Keep a food diary for a few days (up to a week even). When you look carefully back over what you ate and drank and when you might see some things that you could change for the better.
When you look closely at the ingredients in some of the foods you eat regularly (eg, certain condiments like bbq sauce) you might be consuming more sugar than you thought. You might be having too many late night snacks when you are not really hungry – it’s just wandering back into the kitchen looking for something to eat or drink. You might see that many of your meals lack enough protein to keep you satisfied until the next meal. You might notice that you are not drinking enough water. You might be mindlessly munching while you watch tv or work on the computer. You might not be eating enough when you body needs fuel.

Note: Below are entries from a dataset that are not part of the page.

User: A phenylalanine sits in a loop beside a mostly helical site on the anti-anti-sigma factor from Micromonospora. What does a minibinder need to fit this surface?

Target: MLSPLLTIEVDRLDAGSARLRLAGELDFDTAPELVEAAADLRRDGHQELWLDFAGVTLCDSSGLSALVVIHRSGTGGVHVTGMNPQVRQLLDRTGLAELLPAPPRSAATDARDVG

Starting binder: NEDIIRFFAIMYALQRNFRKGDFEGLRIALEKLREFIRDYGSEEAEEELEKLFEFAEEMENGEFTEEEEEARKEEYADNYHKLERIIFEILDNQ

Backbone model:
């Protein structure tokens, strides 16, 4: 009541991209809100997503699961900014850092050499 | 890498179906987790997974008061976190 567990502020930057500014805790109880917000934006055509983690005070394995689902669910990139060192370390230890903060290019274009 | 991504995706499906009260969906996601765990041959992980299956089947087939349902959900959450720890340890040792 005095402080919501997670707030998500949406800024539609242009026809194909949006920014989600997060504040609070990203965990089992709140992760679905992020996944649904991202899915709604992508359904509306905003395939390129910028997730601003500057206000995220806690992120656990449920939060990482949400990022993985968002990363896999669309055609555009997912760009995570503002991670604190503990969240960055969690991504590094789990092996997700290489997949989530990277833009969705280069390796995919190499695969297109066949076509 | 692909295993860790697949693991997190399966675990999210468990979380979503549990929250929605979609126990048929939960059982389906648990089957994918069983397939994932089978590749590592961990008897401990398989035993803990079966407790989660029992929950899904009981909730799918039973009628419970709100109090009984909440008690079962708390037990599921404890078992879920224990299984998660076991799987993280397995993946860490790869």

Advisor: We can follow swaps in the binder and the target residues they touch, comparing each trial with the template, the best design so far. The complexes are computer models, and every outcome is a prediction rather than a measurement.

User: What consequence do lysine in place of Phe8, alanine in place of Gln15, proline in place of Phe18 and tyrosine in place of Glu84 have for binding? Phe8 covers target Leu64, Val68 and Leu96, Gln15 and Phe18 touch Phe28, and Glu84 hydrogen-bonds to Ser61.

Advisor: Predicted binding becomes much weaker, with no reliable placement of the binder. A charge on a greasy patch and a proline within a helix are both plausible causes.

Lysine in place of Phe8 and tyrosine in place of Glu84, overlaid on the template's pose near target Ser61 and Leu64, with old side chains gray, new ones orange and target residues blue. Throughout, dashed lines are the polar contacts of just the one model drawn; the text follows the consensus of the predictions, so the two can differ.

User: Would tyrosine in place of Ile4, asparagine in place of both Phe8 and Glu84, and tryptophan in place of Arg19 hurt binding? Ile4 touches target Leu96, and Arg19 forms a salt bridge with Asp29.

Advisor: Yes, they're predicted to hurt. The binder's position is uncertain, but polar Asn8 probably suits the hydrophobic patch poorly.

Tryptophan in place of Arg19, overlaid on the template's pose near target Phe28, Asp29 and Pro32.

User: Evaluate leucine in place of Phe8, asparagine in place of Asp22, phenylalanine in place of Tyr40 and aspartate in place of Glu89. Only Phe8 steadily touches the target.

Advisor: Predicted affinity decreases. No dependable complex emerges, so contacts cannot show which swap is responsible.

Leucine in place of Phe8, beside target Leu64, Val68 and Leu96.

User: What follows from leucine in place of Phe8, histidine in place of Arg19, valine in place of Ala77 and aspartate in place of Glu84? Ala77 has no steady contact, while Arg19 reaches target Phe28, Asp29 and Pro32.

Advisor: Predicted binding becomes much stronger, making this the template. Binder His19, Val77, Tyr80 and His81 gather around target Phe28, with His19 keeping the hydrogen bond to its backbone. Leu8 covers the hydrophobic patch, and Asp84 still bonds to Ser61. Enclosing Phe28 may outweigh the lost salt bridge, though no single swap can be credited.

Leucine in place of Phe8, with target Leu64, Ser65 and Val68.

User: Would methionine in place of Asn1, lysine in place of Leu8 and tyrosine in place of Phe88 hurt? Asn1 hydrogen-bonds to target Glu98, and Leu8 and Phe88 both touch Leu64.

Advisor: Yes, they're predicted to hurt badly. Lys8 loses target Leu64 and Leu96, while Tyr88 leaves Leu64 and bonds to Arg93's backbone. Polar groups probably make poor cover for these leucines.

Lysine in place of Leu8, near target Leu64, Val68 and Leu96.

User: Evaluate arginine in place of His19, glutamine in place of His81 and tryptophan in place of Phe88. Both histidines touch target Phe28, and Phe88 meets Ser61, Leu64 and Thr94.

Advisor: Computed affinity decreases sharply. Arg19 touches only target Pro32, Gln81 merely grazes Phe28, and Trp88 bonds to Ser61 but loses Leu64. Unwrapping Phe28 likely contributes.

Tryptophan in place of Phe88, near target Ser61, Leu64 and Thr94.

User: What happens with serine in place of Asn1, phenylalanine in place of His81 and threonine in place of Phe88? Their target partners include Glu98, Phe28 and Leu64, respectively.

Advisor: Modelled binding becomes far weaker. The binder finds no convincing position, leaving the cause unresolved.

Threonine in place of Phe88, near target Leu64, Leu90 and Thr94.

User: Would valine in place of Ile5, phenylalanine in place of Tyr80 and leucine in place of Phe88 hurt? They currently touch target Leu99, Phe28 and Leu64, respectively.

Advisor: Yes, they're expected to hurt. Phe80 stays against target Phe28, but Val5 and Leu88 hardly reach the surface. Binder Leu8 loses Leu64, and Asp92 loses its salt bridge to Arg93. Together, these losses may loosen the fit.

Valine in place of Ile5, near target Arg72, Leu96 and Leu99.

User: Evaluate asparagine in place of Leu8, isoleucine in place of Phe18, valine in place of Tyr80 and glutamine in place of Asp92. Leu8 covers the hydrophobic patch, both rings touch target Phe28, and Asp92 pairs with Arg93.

Make a list of the things you would like to change. Next PICK ONE ITEM from the list. Yes just one. You will work on this item for 2 weeks. It might be you decide that you will not snack after 8pm. You might decide to drink at least 2 litres of water a day. You might decide to be particularly vigilant about including protein with every meal and snack. You might decide not to have alcoholic drinks at least 4 nights a week. Whatever it is – focus on that one thing until it becomes second nature. Depending on which item you choose it might take you more than 2 weeks to conquer. WRITE IT DOWN SOMEWHERE.
One habit at a time – it’s the way to go – try it and see. You are far more likely to succeed in making a permanent change that becomes part of the way you eat forever this way. Embarking on a very strict “diet” or regime aimed at all of the items on your list might be doable in the short term but long term it is doomed to fail. So pick one thing and get that right. It is likely to be change for the better that you can embrace well into the long life you have ahead.